Work order
The answer is an exact repeat of the entries below, with the pictures omitted.

Collected data
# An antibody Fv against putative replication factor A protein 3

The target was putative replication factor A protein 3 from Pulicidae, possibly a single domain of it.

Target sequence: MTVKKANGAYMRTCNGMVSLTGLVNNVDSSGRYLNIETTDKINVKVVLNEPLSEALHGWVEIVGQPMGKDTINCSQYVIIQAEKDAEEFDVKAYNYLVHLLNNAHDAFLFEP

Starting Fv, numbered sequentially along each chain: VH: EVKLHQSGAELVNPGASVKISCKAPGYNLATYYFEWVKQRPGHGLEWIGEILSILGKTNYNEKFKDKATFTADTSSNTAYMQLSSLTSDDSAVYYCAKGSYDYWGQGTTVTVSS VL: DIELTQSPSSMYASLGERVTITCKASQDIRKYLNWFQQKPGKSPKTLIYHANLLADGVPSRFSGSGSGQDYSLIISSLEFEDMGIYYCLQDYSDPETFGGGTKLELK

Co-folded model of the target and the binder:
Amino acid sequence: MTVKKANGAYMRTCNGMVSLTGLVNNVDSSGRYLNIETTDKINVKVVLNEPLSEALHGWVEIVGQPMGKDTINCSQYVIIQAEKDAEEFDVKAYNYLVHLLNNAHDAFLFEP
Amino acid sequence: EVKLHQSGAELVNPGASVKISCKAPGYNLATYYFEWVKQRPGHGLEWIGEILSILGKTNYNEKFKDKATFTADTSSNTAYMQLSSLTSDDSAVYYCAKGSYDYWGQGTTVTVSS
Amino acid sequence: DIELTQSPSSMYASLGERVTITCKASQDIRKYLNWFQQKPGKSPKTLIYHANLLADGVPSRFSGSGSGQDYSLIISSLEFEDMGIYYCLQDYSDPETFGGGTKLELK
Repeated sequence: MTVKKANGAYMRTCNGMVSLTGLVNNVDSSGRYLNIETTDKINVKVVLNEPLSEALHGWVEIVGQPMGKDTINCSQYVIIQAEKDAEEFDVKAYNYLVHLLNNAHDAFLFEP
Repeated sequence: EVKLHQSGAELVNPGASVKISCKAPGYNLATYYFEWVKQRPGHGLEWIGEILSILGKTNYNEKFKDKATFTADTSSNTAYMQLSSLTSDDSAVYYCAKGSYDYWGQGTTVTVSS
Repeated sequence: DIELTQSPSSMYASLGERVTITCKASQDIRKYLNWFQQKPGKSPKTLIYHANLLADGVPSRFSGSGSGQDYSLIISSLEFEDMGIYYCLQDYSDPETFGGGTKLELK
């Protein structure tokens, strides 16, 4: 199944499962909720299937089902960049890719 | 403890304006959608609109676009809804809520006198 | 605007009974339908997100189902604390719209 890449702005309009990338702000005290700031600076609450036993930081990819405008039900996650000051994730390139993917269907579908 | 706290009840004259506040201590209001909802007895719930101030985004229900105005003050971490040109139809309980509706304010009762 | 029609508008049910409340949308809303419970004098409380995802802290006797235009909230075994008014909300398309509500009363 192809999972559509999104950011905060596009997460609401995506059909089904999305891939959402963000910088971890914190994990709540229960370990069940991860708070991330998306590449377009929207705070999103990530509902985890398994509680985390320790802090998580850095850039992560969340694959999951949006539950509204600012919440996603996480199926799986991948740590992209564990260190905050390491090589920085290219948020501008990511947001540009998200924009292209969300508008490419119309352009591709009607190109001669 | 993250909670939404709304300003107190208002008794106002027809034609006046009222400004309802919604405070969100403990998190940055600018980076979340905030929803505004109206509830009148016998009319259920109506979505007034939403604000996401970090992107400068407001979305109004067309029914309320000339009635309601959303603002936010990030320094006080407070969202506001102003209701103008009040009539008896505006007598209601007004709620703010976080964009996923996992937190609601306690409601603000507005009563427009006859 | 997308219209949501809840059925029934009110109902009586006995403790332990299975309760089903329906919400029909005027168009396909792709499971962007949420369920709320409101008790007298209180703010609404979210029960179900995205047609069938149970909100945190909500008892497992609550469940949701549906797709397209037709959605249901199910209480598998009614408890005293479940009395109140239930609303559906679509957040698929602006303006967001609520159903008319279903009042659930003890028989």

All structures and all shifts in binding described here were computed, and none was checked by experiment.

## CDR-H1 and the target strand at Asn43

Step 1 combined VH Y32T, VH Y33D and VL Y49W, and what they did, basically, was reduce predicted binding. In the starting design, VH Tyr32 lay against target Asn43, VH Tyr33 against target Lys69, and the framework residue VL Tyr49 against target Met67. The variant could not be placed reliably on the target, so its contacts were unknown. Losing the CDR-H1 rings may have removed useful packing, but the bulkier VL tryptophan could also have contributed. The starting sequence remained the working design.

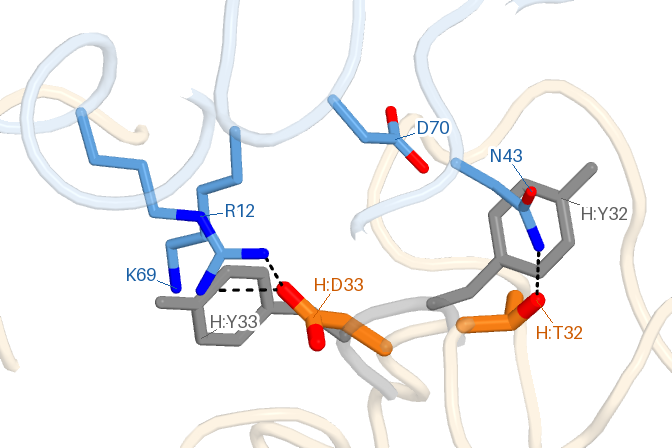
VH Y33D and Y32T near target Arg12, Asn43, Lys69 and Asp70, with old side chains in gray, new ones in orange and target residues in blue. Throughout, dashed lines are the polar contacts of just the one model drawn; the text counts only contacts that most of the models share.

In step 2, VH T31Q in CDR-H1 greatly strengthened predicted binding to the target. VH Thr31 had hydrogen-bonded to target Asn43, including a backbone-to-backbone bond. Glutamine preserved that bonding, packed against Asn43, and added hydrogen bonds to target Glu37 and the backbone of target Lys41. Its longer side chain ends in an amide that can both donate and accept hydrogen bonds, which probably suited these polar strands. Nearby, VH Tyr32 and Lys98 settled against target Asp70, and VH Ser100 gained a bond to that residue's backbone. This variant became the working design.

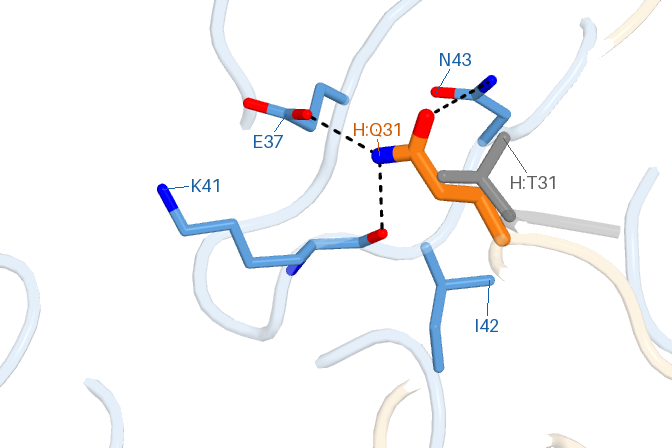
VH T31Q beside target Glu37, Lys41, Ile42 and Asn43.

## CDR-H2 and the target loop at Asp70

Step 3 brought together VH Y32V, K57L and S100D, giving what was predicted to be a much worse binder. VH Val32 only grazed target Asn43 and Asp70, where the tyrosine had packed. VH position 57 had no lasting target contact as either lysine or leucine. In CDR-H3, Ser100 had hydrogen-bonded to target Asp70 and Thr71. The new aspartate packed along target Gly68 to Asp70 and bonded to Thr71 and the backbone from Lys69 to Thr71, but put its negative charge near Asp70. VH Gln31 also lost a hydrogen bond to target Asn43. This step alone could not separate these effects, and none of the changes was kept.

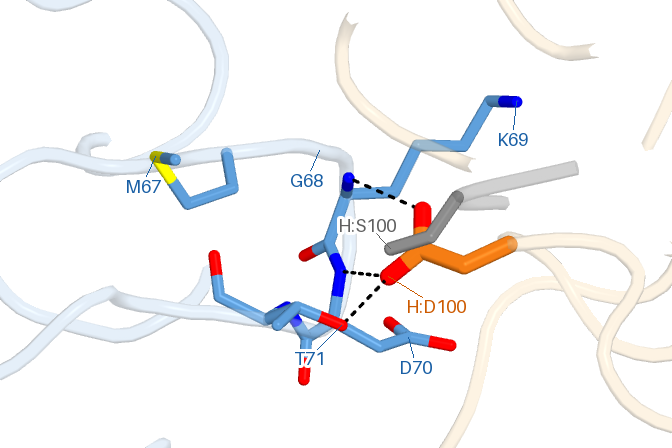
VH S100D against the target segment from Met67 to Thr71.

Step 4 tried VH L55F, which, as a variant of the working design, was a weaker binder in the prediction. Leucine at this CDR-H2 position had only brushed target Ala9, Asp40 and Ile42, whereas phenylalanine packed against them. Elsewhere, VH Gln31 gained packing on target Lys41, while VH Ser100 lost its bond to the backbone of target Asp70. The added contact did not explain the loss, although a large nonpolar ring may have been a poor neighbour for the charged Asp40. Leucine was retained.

Task answer
# An antibody Fv against putative replication factor A protein 3

The target was putative replication factor A protein 3 from Pulicidae, possibly a single domain of it.

Target sequence: MTVKKANGAYMRTCNGMVSLTGLVNNVDSSGRYLNIETTDKINVKVVLNEPLSEALHGWVEIVGQPMGKDTINCSQYVIIQAEKDAEEFDVKAYNYLVHLLNNAHDAFLFEP

Starting Fv, numbered sequentially along each chain: VH: EVKLHQSGAELVNPGASVKISCKAPGYNLATYYFEWVKQRPGHGLEWIGEILSILGKTNYNEKFKDKATFTADTSSNTAYMQLSSLTSDDSAVYYCAKGSYDYWGQGTTVTVSS VL: DIELTQSPSSMYASLGERVTITCKASQDIRKYLNWFQQKPGKSPKTLIYHANLLADGVPSRFSGSGSGQDYSLIISSLEFEDMGIYYCLQDYSDPETFGGGTKLELK

Co-folded model of the target and the binder:
Amino acid sequence: MTVKKANGAYMRTCNGMVSLTGLVNNVDSSGRYLNIETTDKINVKVVLNEPLSEALHGWVEIVGQPMGKDTINCSQYVIIQAEKDAEEFDVKAYNYLVHLLNNAHDAFLFEP
Amino acid sequence: EVKLHQSGAELVNPGASVKISCKAPGYNLATYYFEWVKQRPGHGLEWIGEILSILGKTNYNEKFKDKATFTADTSSNTAYMQLSSLTSDDSAVYYCAKGSYDYWGQGTTVTVSS
Amino acid sequence: DIELTQSPSSMYASLGERVTITCKASQDIRKYLNWFQQKPGKSPKTLIYHANLLADGVPSRFSGSGSGQDYSLIISSLEFEDMGIYYCLQDYSDPETFGGGTKLELK
Repeated sequence: MTVKKANGAYMRTCNGMVSLTGLVNNVDSSGRYLNIETTDKINVKVVLNEPLSEALHGWVEIVGQPMGKDTINCSQYVIIQAEKDAEEFDVKAYNYLVHLLNNAHDAFLFEP
Repeated sequence: EVKLHQSGAELVNPGASVKISCKAPGYNLATYYFEWVKQRPGHGLEWIGEILSILGKTNYNEKFKDKATFTADTSSNTAYMQLSSLTSDDSAVYYCAKGSYDYWGQGTTVTVSS
Repeated sequence: DIELTQSPSSMYASLGERVTITCKASQDIRKYLNWFQQKPGKSPKTLIYHANLLADGVPSRFSGSGSGQDYSLIISSLEFEDMGIYYCLQDYSDPETFGGGTKLELK
């Protein structure tokens, strides 16, 4: 199944499962909720299937089902960049890719 | 403890304006959608609109676009809804809520006198 | 605007009974339908997100189902604390719209 890449702005309009990338702000005290700031600076609450036993930081990819405008039900996650000051994730390139993917269907579908 | 706290009840004259506040201590209001909802007895719930101030985004229900105005003050971490040109139809309980509706304010009762 | 029609508008049910409340949308809303419970004098409380995802802290006797235009909230075994008014909300398309509500009363 192809999972559509999104950011905060596009997460609401995506059909089904999305891939959402963000910088971890914190994990709540229960370990069940991860708070991330998306590449377009929207705070999103990530509902985890398994509680985390320790802090998580850095850039992560969340694959999951949006539950509204600012919440996603996480199926799986991948740590992209564990260190905050390491090589920085290219948020501008990511947001540009998200924009292209969300508008490419119309352009591709009607190109001669 | 993250909670939404709304300003107190208002008794106002027809034609006046009222400004309802919604405070969100403990998190940055600018980076979340905030929803505004109206509830009148016998009319259920109506979505007034939403604000996401970090992107400068407001979305109004067309029914309320000339009635309601959303603002936010990030320094006080407070969202506001102003209701103008009040009539008896505006007598209601007004709620703010976080964009996923996992937190609601306690409601603000507005009563427009006859 | 997308219209949501809840059925029934009110109902009586006995403790332990299975309760089903329906919400029909005027168009396909792709499971962007949420369920709320409101008790007298209180703010609404979210029960179900995205047609069938149970909100945190909500008892497992609550469940949701549906797709397209037709959605249901199910209480598998009614408890005293479940009395109140239930609303559906679509957040698929602006303006967001609520159903008319279903009042659930003890028989």

All structures and all shifts in binding described here were computed, and none was checked by experiment.

## CDR-H1 and the target strand at Asn43

Step 1 combined VH Y32T, VH Y33D and VL Y49W, and what they did, basically, was reduce predicted binding. In the starting design, VH Tyr32 lay against target Asn43, VH Tyr33 against target Lys69, and the framework residue VL Tyr49 against target Met67. The variant could not be placed reliably on the target, so its contacts were unknown. Losing the CDR-H1 rings may have removed useful packing, but the bulkier VL tryptophan could also have contributed. The starting sequence remained the working design.

VH Y33D and Y32T near target Arg12, Asn43, Lys69 and Asp70, with old side chains in gray, new ones in orange and target residues in blue. Throughout, dashed lines are the polar contacts of just the one model drawn; the text counts only contacts that most of the models share.

In step 2, VH T31Q in CDR-H1 greatly strengthened predicted binding to the target. VH Thr31 had hydrogen-bonded to target Asn43, including a backbone-to-backbone bond. Glutamine preserved that bonding, packed against Asn43, and added hydrogen bonds to target Glu37 and the backbone of target Lys41. Its longer side chain ends in an amide that can both donate and accept hydrogen bonds, which probably suited these polar strands. Nearby, VH Tyr32 and Lys98 settled against target Asp70, and VH Ser100 gained a bond to that residue's backbone. This variant became the working design.

VH T31Q beside target Glu37, Lys41, Ile42 and Asn43.

## CDR-H2 and the target loop at Asp70

Step 3 brought together VH Y32V, K57L and S100D, giving what was predicted to be a much worse binder. VH Val32 only grazed target Asn43 and Asp70, where the tyrosine had packed. VH position 57 had no lasting target contact as either lysine or leucine. In CDR-H3, Ser100 had hydrogen-bonded to target Asp70 and Thr71. The new aspartate packed along target Gly68 to Asp70 and bonded to Thr71 and the backbone from Lys69 to Thr71, but put its negative charge near Asp70. VH Gln31 also lost a hydrogen bond to target Asn43. This step alone could not separate these effects, and none of the changes was kept.

VH S100D against the target segment from Met67 to Thr71.

Step 4 tried VH L55F, which, as a variant of the working design, was a weaker binder in the prediction. Leucine at this CDR-H2 position had only brushed target Ala9, Asp40 and Ile42, whereas phenylalanine packed against them. Elsewhere, VH Gln31 gained packing on target Lys41, while VH Ser100 lost its bond to the backbone of target Asp70. The added contact did not explain the loss, although a large nonpolar ring may have been a poor neighbour for the charged Asp40. Leucine was retained.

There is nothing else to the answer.